Just a few moments of tuning into nature can make you feel more inspired, connected, and less lonely.
Let us guide you through a five-minute noticing nature practice — you don't even have to leave the city. By Dacher Keltner
There’s no place I love more than the High Sierras. I love the clear skies and the bright clouds and the little mountain lakes and big trees and just the feeling up there. Being out there is like taking a break from the stress of everyday life. But the truth is, you don’t have to drive hours out of town to take a break in nature.
I’m Dacher Keltner. Welcome to Happiness Break, a new series by The Science of Happiness. On each episode, we’ll guide you through practices that have been studied in the lab and found to develop more things like empathy, kindness, human connection and resilience distress. And we talk about the science behind the practices, all in about 5 minutes or so. We’ll release new Happiness Break episodes on alternating weeks from The Science of Happiness. So we’ll be back with another episode of The Science of Happiness next week.
Today, I’ll guide you through one of our most popular practices, noticing nature. Essentially, it asks you to take a few minutes to appreciate the natural world in whatever form it is around you, and notice how it makes you feel. And, there’s a lot of scientific research showing that just a little burst of nature, just noticing nature, it makes you feel positive emotions like awe and inspiration, and makes you more altruistic and kind. It gives you a sense of interconnectedness and reduces our feelings of loneliness, sort of shifts activation in the prefrontal cortex and in the default mode network in ways that are good for psychological health. And our lab has found even nature videos can lead us to see more common ground with people who are really different from us. So nature is one of the great antidotes to the struggles of our times. And you can certainly save this practice to try somewhere special, but you can probably do it right now and find beauty in nature wherever you are.
To get started, find somewhere where you can focus on the natural environment. Maybe it’s your backyard or your garden, or maybe there’s a nice walk you like to take. Or maybe it’s just a tree on the street outside your window, where you can focus your gaze. Feel free to pause this practice for a moment if you need to find the right natural space for you. When you’re ready, we’ll start by just taking a few slow, deep breaths. You may want to close your eyes for a moment or soften your gaze. As you breathe, feel your belly expanding and your chest rising. Just a few more breaths like that, and start to notice the physical sensations of the breath without thinking anything about them.

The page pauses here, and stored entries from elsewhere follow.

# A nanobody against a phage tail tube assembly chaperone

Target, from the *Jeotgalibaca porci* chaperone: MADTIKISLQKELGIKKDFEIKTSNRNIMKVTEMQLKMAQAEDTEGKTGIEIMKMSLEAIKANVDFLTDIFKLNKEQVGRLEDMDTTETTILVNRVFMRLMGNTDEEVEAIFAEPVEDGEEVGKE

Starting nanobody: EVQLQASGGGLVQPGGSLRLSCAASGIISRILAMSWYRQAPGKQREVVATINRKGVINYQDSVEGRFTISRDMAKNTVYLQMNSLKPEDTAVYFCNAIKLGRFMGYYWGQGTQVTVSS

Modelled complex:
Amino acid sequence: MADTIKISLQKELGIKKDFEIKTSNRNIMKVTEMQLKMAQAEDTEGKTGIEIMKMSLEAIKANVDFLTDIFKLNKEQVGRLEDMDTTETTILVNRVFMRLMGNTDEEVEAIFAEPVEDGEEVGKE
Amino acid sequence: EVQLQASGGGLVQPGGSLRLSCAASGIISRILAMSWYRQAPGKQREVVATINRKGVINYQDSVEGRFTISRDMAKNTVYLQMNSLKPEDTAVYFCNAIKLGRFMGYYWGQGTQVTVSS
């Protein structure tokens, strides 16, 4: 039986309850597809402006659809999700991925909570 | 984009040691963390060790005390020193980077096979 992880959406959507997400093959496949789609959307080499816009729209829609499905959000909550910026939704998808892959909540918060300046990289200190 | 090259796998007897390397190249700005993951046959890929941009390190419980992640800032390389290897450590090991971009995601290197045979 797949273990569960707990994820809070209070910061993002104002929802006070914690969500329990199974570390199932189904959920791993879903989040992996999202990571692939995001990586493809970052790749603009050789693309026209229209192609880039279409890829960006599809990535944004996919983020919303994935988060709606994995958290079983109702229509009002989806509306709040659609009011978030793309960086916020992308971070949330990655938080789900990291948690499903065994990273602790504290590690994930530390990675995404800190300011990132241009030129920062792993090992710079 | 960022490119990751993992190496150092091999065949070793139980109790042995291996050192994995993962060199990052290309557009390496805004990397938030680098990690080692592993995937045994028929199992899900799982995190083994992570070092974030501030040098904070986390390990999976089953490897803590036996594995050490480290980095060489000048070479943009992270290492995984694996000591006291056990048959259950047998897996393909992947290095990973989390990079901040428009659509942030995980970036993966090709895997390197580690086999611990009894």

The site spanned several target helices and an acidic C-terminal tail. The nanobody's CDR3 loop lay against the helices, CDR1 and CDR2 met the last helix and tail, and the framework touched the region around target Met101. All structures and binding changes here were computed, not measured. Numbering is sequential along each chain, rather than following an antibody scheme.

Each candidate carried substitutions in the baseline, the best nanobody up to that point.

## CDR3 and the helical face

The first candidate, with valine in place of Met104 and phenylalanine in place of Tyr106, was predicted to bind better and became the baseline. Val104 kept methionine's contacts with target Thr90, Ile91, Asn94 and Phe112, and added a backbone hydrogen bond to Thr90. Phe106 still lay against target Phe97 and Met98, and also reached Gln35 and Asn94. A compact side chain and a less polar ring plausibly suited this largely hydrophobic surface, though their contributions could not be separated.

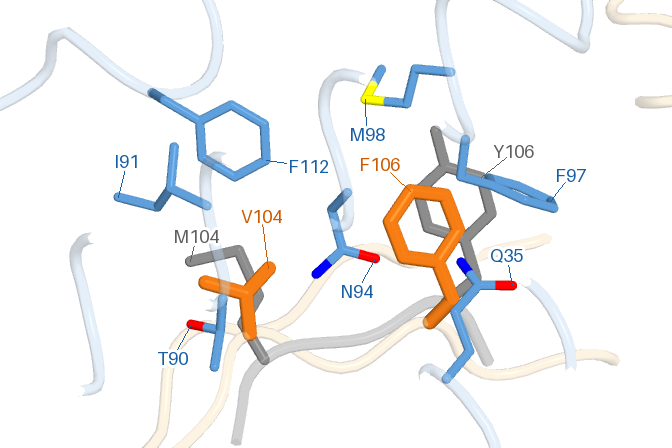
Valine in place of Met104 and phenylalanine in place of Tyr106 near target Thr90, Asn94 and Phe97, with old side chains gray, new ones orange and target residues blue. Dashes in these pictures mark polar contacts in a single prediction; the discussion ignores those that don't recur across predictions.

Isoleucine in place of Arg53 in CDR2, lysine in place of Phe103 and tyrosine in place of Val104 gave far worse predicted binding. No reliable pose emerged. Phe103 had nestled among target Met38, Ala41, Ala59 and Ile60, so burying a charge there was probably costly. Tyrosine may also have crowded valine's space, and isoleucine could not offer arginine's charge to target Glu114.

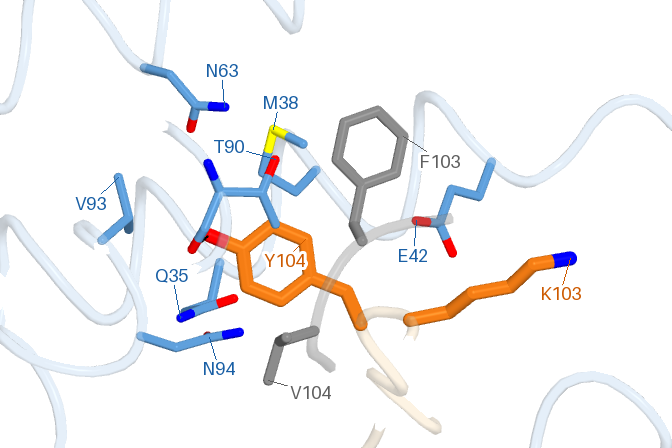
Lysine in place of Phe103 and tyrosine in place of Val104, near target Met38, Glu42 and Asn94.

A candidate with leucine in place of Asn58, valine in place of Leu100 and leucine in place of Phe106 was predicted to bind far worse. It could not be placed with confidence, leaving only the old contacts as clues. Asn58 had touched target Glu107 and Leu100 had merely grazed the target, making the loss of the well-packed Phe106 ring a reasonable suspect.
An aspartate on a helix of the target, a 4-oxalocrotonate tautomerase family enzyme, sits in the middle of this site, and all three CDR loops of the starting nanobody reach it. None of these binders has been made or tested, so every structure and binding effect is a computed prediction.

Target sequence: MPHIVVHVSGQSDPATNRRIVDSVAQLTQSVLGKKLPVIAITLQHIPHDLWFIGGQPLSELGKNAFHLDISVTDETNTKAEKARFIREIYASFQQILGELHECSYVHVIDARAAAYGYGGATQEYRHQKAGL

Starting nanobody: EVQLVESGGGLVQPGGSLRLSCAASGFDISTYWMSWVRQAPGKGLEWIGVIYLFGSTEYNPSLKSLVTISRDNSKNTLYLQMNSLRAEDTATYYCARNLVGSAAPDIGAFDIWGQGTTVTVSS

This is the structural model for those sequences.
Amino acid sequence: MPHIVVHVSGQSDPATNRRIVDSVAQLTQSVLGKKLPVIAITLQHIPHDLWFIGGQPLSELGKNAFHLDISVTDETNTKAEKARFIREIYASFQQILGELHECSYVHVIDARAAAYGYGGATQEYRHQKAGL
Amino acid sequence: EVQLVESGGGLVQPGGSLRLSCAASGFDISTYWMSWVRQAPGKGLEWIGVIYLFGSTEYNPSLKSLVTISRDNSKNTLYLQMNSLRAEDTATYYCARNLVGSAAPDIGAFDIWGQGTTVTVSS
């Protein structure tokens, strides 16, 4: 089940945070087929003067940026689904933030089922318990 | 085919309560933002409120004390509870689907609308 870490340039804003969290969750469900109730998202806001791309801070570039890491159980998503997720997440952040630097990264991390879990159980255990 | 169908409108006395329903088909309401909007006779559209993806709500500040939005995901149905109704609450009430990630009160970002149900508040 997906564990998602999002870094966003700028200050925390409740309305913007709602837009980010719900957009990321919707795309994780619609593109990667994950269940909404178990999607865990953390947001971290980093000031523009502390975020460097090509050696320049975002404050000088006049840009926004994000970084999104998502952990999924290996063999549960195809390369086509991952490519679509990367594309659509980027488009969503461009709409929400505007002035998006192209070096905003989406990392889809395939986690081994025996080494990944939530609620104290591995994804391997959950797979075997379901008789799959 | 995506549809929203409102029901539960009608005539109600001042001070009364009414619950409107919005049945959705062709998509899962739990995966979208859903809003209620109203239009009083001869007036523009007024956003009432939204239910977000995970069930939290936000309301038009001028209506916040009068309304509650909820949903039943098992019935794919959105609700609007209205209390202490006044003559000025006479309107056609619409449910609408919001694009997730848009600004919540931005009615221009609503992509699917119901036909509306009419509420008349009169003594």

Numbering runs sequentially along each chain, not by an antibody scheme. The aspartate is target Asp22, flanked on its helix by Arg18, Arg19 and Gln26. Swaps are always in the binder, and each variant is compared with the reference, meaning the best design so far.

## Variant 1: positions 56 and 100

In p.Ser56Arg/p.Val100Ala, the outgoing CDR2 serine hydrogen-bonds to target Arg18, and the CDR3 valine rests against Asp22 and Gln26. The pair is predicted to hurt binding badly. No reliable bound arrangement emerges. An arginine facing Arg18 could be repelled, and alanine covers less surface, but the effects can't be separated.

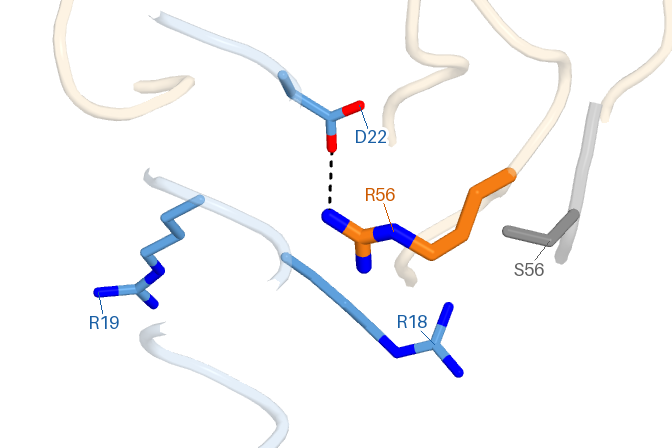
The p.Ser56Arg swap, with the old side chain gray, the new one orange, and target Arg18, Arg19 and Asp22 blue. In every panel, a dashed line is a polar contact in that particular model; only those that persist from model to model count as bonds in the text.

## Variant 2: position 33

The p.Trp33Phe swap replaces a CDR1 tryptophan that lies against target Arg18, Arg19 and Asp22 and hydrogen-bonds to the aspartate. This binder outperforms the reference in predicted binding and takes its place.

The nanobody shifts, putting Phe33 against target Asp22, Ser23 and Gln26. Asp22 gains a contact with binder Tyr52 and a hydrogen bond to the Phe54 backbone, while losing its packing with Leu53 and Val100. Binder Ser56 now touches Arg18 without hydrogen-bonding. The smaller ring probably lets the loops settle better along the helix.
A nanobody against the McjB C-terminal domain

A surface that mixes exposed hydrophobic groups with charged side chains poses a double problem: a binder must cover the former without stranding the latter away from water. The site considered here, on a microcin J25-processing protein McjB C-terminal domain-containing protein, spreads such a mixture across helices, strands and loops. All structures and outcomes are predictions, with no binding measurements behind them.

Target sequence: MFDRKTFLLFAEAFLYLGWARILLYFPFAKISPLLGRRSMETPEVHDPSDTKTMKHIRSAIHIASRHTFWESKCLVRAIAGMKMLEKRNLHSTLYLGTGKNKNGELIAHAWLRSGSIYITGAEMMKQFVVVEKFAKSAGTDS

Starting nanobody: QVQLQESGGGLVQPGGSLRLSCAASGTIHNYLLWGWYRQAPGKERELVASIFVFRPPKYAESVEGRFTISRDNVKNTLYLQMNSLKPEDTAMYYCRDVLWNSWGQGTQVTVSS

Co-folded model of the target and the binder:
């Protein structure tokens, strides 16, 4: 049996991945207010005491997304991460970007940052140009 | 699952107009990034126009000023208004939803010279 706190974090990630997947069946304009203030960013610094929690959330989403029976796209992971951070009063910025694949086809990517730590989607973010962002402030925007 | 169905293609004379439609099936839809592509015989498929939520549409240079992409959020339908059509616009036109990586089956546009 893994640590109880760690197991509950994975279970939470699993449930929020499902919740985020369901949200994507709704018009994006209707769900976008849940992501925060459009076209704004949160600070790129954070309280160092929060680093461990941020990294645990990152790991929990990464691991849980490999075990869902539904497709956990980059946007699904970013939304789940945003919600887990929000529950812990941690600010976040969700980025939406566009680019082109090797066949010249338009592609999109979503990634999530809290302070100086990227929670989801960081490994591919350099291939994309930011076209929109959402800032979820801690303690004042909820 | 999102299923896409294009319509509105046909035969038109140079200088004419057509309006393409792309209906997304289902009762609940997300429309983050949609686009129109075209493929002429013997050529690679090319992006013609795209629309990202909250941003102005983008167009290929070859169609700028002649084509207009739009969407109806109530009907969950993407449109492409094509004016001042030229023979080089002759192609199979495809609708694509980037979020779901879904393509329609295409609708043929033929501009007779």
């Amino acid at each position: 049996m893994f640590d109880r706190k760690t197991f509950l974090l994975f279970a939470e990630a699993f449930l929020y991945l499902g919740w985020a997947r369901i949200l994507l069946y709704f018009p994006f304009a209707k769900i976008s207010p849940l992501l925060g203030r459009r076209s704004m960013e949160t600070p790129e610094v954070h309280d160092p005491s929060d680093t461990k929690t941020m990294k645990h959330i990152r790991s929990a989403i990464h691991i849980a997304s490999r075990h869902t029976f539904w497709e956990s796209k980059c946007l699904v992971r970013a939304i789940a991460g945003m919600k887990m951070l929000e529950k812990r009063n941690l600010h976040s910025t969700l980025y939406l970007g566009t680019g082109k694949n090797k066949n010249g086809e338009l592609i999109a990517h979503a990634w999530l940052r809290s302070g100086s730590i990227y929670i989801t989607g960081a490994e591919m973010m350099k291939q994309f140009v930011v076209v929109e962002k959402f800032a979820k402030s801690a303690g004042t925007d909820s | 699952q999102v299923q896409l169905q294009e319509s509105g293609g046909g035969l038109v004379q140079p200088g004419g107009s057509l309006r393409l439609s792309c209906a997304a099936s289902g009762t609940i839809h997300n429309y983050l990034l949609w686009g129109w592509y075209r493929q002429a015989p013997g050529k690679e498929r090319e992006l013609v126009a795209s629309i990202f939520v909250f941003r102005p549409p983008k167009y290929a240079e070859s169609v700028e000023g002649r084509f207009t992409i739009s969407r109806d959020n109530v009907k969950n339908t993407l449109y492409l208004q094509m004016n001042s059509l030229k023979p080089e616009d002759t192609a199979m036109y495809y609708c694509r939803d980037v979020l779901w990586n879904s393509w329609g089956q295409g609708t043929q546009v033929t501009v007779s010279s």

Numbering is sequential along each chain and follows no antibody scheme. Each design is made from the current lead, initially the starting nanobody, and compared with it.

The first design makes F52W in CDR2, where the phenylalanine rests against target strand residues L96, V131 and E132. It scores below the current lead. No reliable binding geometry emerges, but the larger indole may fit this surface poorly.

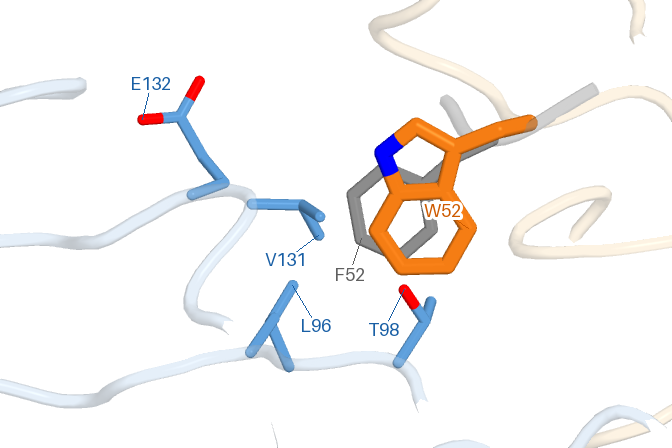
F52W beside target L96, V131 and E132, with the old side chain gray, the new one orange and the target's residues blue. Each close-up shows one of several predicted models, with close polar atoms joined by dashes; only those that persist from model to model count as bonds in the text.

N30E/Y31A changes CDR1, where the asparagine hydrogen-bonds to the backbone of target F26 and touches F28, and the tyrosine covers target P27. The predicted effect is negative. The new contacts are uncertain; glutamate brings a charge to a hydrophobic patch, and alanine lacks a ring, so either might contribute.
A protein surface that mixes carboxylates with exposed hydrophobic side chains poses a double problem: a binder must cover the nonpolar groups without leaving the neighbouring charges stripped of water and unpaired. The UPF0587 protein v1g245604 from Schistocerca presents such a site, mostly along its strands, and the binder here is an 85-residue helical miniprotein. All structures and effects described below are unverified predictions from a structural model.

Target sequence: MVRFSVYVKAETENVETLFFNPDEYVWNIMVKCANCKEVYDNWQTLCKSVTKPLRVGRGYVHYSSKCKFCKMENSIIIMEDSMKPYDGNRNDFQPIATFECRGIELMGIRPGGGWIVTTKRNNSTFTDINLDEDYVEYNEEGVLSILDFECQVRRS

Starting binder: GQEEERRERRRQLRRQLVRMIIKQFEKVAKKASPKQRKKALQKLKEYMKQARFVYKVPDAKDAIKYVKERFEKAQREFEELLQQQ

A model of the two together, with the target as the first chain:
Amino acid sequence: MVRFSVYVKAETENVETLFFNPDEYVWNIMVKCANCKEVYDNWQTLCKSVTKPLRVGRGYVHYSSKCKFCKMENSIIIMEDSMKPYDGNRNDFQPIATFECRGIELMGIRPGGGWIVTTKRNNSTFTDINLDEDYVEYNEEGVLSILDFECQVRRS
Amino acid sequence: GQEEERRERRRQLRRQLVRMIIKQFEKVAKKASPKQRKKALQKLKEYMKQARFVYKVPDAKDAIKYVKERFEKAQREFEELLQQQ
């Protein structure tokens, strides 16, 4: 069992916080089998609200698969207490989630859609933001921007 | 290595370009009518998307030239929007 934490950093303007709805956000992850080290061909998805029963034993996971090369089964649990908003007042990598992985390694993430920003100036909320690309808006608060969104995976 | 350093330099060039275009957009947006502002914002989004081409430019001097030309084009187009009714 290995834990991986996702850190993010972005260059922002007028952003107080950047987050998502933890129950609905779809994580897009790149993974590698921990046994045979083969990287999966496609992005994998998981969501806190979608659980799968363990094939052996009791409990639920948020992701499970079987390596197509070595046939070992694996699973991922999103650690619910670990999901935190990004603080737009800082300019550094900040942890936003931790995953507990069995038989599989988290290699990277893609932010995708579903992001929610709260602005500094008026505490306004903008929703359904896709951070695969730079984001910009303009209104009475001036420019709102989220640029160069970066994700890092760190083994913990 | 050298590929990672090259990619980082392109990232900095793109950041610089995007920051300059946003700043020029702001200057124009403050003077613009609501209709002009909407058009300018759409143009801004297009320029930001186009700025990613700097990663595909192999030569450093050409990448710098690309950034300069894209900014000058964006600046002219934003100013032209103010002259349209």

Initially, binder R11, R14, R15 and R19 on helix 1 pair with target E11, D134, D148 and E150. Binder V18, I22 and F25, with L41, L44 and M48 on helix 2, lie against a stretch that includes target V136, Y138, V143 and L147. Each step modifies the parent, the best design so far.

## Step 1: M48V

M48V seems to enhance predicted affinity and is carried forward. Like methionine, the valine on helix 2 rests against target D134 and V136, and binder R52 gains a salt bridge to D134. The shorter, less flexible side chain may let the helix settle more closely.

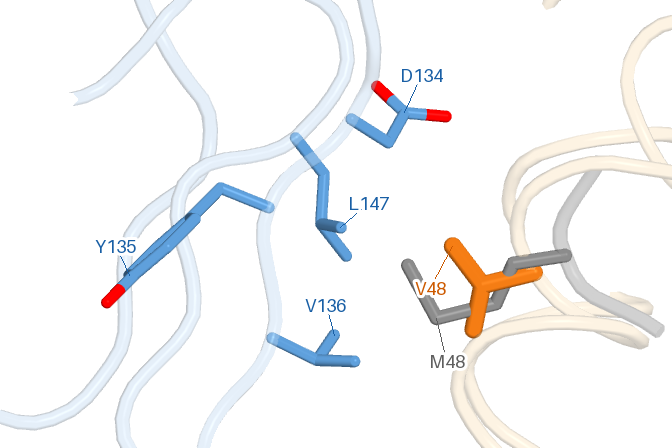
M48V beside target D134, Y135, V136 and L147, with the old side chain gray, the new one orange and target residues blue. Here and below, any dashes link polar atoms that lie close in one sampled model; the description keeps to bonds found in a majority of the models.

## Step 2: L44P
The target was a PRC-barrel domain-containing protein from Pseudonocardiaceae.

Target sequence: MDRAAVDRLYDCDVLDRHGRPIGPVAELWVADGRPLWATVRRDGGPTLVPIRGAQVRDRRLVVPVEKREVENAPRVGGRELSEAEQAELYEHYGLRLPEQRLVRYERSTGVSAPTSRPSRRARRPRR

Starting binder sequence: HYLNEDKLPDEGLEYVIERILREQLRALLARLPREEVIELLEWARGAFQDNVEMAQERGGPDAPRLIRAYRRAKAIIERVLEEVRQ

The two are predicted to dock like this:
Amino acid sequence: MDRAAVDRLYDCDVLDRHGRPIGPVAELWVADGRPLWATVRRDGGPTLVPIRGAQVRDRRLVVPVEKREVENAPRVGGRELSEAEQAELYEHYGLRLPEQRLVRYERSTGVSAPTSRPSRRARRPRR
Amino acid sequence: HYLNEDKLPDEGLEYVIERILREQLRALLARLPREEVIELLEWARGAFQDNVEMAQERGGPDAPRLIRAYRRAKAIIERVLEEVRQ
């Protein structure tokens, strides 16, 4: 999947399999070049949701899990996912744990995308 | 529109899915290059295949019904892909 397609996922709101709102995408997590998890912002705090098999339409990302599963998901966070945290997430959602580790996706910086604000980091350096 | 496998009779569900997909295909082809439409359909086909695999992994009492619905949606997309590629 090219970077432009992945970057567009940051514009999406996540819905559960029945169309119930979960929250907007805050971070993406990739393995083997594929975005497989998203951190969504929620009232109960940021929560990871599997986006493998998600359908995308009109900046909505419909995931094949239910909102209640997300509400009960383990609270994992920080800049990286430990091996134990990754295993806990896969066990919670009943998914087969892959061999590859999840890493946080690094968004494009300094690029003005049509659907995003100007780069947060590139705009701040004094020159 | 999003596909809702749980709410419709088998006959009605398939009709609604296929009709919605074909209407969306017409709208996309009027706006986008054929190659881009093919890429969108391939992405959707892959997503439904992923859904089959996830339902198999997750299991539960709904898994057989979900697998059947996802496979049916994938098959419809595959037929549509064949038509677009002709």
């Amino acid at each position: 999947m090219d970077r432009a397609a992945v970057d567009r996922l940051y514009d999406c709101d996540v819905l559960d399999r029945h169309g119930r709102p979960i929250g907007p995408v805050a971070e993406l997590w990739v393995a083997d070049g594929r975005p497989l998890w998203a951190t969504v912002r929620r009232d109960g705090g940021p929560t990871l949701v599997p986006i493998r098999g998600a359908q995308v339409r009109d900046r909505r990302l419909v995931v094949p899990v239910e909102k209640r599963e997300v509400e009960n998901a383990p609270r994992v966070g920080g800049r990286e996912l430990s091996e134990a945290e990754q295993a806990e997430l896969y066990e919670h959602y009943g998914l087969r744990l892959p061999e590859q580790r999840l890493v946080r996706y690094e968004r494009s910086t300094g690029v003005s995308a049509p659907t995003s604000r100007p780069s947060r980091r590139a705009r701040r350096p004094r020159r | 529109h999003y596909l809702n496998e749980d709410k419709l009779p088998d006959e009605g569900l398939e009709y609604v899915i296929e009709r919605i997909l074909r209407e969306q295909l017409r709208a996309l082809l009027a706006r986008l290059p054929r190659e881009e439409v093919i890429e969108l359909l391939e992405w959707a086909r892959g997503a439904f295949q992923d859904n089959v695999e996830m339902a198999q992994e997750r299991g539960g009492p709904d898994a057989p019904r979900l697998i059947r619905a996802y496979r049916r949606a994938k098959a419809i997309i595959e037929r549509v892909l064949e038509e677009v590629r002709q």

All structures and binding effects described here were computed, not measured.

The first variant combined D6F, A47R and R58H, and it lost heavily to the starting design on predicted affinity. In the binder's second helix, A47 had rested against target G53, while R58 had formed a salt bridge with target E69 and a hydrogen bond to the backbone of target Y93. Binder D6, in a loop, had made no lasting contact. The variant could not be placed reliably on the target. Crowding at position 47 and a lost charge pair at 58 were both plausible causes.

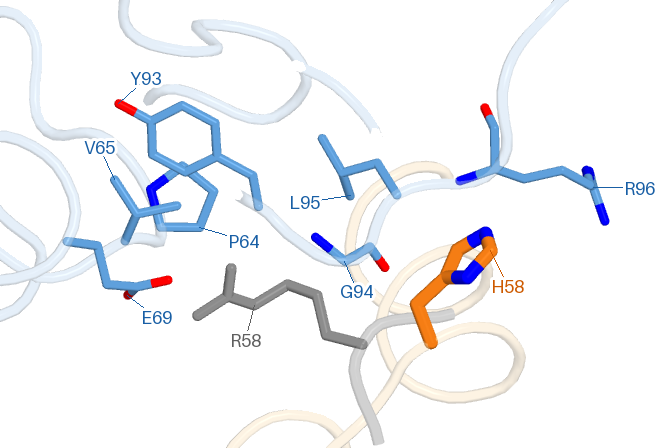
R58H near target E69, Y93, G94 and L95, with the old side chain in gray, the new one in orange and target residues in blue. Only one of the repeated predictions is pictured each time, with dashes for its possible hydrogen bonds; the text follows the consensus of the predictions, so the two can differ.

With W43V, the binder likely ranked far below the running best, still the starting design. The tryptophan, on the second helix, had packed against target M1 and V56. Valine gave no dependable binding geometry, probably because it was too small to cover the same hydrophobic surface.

You might feel air moving through your throat, nostrils, and over your lip. And if you closed your eyes, begin to open them. It may take a few moments to adjust to the light. Let your breath start to settle into its natural rhythm. And as you’re ready, start to look around you. If you’re wearing headphones, you may want to remove one of them here so you don’t miss out on the natural sounds around you. Just let your eyes wander slowly through your surroundings, the plants, animals and bugs. Let yourself be curious about anything that catches your eye and moves you. Rest your awareness there. Pause to appreciate it, and let it hold your attention for a few moments. And as you spend this time appreciating the nature around you, start to be aware of your emotions. How are you feeling? When something you see evokes an emotion, take a mental photo of it, just really take it in. What about it captivated you? What did it make you feel? Write that down in just a few words or sentences, or make a mental note of it. Let your gaze wander again whenever you’re ready, repeating these steps. What catches your eye? Take a moment to appreciate whatever it is and notice how it makes you feel.
This transcendent power of nature has changed my life, and it’s always around us. Just taking a moment to look at the sky or the clouds or the changing light of the day, or the patterns of movement of leaves and trees. It’s just a continual source of happiness that we can always tap into.